I have a little side project where I try to implement a proxy for myself. I want to remove ads and be able to scan and cache downloads. I trust the adblock plugins and endpoint security products far less than a MITM proxy, I wrote myself.
Maybe this will have to wait until after the team from this paper releases their fingerprints: https://github.com/zakird/tlsfingerprints
I hate the AV industry in infosec. It does not work well and in most cases, refundes security. Unbelievable that it's still required for a lot of compliance veers.
It's an IP routing concept. AS Numbers are used to refer to different networks (run by different ISPs and providers) on the internet.

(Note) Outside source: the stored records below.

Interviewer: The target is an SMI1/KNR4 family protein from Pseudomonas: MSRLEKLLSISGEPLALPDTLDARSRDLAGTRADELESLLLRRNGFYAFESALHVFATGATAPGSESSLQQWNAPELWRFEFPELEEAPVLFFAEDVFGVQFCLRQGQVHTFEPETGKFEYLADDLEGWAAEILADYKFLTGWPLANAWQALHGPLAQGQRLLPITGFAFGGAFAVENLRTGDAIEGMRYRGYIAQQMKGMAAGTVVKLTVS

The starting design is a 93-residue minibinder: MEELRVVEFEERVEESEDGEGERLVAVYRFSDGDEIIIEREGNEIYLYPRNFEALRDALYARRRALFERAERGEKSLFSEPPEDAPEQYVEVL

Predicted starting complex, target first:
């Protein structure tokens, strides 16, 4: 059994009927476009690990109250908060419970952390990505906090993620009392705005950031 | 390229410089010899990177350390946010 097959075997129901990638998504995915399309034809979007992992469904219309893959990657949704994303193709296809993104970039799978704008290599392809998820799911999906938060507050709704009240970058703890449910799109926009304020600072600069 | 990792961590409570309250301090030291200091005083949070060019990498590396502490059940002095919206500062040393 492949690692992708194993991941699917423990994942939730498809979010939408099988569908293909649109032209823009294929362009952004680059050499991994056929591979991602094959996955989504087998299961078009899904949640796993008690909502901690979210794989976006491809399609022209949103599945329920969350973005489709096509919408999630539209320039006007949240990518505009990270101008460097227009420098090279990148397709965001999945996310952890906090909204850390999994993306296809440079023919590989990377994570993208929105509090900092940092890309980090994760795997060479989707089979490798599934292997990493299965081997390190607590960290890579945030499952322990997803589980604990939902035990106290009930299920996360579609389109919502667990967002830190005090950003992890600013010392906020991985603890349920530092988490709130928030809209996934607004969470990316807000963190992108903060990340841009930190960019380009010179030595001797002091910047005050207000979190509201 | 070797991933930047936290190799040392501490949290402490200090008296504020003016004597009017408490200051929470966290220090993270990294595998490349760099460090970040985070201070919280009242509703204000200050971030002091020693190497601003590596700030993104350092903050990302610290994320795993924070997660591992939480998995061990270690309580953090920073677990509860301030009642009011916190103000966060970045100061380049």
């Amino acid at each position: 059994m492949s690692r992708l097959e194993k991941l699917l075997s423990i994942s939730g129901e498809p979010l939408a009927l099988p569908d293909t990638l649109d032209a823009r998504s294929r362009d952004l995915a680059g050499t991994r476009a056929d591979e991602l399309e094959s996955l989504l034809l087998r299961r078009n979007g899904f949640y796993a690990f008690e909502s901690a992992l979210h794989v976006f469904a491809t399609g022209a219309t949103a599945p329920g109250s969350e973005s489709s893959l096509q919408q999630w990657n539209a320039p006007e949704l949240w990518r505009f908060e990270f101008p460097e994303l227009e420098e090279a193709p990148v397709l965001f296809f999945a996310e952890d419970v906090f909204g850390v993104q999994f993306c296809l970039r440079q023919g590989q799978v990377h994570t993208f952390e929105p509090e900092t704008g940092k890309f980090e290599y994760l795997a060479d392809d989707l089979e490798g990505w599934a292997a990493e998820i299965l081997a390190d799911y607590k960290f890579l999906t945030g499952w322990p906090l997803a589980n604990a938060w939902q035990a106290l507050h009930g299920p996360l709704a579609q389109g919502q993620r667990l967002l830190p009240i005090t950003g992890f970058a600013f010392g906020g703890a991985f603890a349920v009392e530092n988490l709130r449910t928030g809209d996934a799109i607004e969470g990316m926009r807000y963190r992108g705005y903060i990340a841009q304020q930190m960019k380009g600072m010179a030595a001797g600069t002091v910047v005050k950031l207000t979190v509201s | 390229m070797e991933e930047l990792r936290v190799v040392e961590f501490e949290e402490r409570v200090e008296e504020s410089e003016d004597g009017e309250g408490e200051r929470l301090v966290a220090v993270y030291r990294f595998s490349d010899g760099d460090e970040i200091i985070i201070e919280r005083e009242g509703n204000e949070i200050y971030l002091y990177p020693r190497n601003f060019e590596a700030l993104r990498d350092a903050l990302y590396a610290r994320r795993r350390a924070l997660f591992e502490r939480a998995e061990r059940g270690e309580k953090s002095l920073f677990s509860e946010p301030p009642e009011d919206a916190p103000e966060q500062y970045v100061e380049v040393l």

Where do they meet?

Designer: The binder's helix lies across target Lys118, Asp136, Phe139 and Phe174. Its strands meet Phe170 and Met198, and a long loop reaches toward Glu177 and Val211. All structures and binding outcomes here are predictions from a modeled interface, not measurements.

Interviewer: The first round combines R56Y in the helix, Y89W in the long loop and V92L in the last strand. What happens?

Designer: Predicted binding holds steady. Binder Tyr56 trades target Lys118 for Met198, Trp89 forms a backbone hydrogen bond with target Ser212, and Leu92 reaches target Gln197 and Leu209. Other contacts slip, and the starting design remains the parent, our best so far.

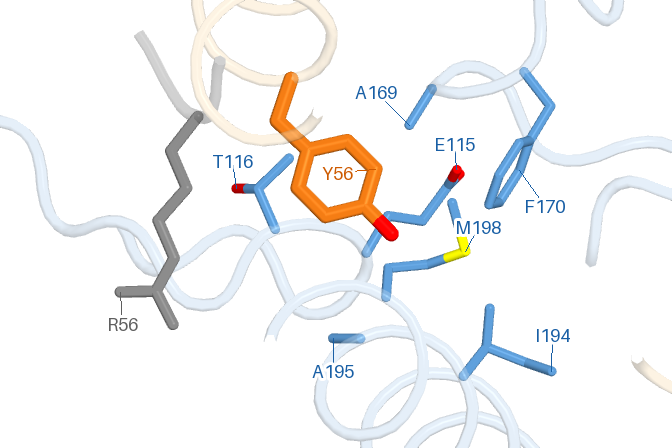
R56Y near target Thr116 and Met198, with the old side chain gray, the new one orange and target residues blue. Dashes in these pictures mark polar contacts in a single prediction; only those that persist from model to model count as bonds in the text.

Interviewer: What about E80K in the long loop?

If you've read that out of the paper you read a different one. Quote:
"Our grading scale focuses on the security of the TLS handshake and does not account for the additional HTTPS validation checks present in many browsers, such as HSTS, HPKP, OneCRL/CRLSets, certificate transparency validation, and OCSP must-staple. None of the products we tested supported these features."
Read: Some products got the absolute basics right. None of the solutions did anything that can reasonably be called "good".
> I expected much higher general standards.
I didn't. I don't expect anything from security appliance vendors.